What if you could cut logistics costs by up to 30% and reduce your carbon footprint? Rail freight could be the solution you’ve been looking for
By Ben Green, Director, Development, SEGRO
As the logistics sector navigates rising operating costs, supply chain pressures and the drive towards net zero, rail freight remains a compelling solution that balances efficiency, resilience and environmental performance.
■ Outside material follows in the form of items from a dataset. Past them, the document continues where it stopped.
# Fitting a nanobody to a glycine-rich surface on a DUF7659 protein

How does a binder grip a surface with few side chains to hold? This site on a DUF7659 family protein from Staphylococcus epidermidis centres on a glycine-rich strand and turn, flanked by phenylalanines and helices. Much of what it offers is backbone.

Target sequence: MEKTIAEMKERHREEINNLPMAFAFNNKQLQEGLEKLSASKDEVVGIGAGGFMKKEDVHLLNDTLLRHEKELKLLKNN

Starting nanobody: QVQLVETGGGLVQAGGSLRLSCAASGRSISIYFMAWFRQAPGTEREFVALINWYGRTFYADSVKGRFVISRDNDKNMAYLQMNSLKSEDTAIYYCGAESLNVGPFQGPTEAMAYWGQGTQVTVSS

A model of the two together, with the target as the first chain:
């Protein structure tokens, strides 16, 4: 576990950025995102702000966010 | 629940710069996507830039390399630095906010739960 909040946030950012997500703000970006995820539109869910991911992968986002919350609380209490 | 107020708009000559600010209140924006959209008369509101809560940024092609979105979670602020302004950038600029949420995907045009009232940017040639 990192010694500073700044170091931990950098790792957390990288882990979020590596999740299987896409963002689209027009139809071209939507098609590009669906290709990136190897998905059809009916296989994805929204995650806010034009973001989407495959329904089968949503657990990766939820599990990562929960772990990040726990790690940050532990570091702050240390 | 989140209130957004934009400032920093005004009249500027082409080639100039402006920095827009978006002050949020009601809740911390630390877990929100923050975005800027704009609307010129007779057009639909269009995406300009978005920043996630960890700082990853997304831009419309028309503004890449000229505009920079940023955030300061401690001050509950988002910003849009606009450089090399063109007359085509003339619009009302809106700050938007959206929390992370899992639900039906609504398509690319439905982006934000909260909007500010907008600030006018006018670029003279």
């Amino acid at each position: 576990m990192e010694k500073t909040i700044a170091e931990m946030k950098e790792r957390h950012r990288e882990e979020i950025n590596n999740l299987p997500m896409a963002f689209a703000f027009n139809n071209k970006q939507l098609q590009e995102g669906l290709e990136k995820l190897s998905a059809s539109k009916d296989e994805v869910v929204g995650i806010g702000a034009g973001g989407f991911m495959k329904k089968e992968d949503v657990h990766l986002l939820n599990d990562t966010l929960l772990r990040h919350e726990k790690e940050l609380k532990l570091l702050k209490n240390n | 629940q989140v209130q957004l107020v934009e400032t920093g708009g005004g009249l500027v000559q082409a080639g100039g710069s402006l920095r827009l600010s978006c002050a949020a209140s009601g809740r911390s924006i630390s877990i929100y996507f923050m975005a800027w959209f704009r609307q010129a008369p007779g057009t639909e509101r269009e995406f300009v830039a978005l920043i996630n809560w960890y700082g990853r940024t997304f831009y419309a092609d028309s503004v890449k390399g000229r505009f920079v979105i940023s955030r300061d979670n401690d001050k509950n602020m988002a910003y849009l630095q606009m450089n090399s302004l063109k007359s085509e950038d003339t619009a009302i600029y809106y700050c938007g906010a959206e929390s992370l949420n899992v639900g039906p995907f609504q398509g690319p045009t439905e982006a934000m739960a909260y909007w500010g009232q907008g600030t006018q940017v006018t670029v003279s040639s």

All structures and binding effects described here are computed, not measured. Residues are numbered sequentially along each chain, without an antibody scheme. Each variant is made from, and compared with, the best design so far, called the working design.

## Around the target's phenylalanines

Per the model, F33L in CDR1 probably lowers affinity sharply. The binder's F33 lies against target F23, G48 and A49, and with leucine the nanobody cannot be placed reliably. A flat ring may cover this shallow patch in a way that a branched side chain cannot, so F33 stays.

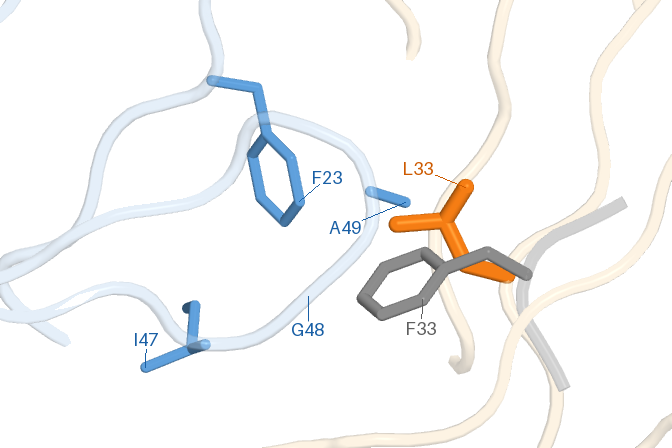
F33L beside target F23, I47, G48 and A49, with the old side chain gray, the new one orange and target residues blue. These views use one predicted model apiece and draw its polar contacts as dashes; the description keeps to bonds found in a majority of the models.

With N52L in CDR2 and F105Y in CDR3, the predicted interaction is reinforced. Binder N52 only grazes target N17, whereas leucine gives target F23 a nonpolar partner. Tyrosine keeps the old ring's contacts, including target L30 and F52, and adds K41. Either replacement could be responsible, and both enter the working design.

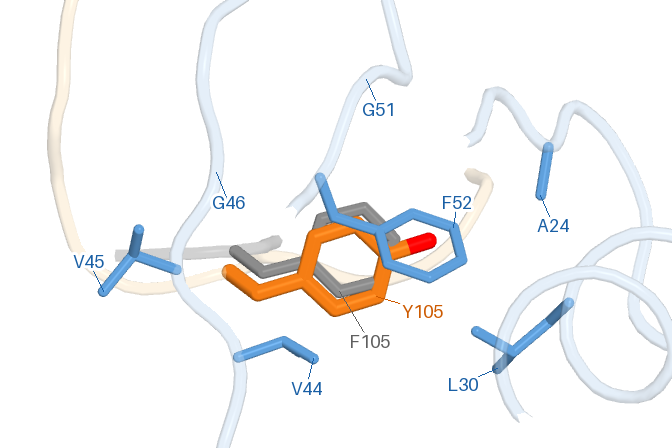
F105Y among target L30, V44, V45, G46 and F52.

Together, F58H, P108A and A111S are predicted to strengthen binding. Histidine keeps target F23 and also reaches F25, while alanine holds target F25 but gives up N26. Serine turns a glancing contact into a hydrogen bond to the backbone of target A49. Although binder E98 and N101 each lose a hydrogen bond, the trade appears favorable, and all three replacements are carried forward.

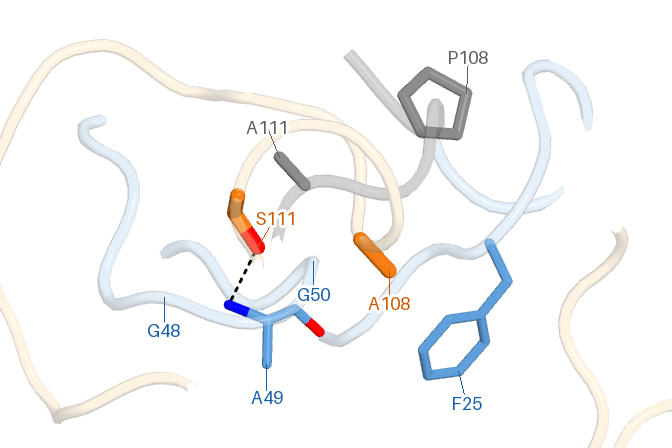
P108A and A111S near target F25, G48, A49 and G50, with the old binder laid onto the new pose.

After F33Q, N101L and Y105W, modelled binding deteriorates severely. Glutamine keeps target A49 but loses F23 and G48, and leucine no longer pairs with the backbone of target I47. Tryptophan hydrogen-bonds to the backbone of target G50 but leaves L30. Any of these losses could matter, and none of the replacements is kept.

For high-volume parcel operations and nationwide distribution networks, the integration of rail into the transport mix can create both immediate and long-term value.
Recent data from Maritime Transport, one of the UK’s leading intermodal freight operators with terminals at SEGRO Logistics Park East Midlands Gateway and SEGRO logistics Park Northampton, highlights that journeys completed by rail produce 48% less CO₂ equivalent than the same journeys by road, cutting almost 21,300 tonnes of emissions annually in their operations alone. Importantly, these savings are achieved without adding cost. In fact, as road haulage costs continue to rise, rail is becoming increasingly competitive, particularly where estates are directly connected to the rail network.
The cost implications are significant. Moving goods by train for the long-haul portion of the journey and limiting HGV use to first and final-mile legs can reduce spend on fuel, driver hours and vehicle maintenance. Analysis of typical goods movements shows that rail can reduce costs by up to 30% for each journey in four out of five typical scenarios based on journeys between ports and warehouses and from warehouse to warehouse compared with all-road journeys. For large-scale operators dispatching thousands of loads a week, those savings quickly reach into the millions over the course of a year.
Beyond cost, there are operational benefits that resonate in a market where reliability is under pressure. Rail services are less vulnerable to road congestion and the impact of driver shortages, and they offer predictable scheduling that can support tighter delivery windows. When paired with low-emission vehicles for local distribution, the model creates a cleaner, more resilient supply chain that can strengthen service performance while meeting increasingly stringent environmental targets.
Maritime’s own expansion of its terminal network and services in recent years, including its partnership with SEGRO, illustrates how the right infrastructure can make rail integration practical for more businesses.
For a UK-wide distribution network, the opportunity lies in considering rail-linked estates not as a niche solution but as a core part of the operational strategy. The potential for cost savings, emissions reduction and service resilience makes it a conversation worth having at board level, particularly as the sector looks to align profitability with progress towards net zero.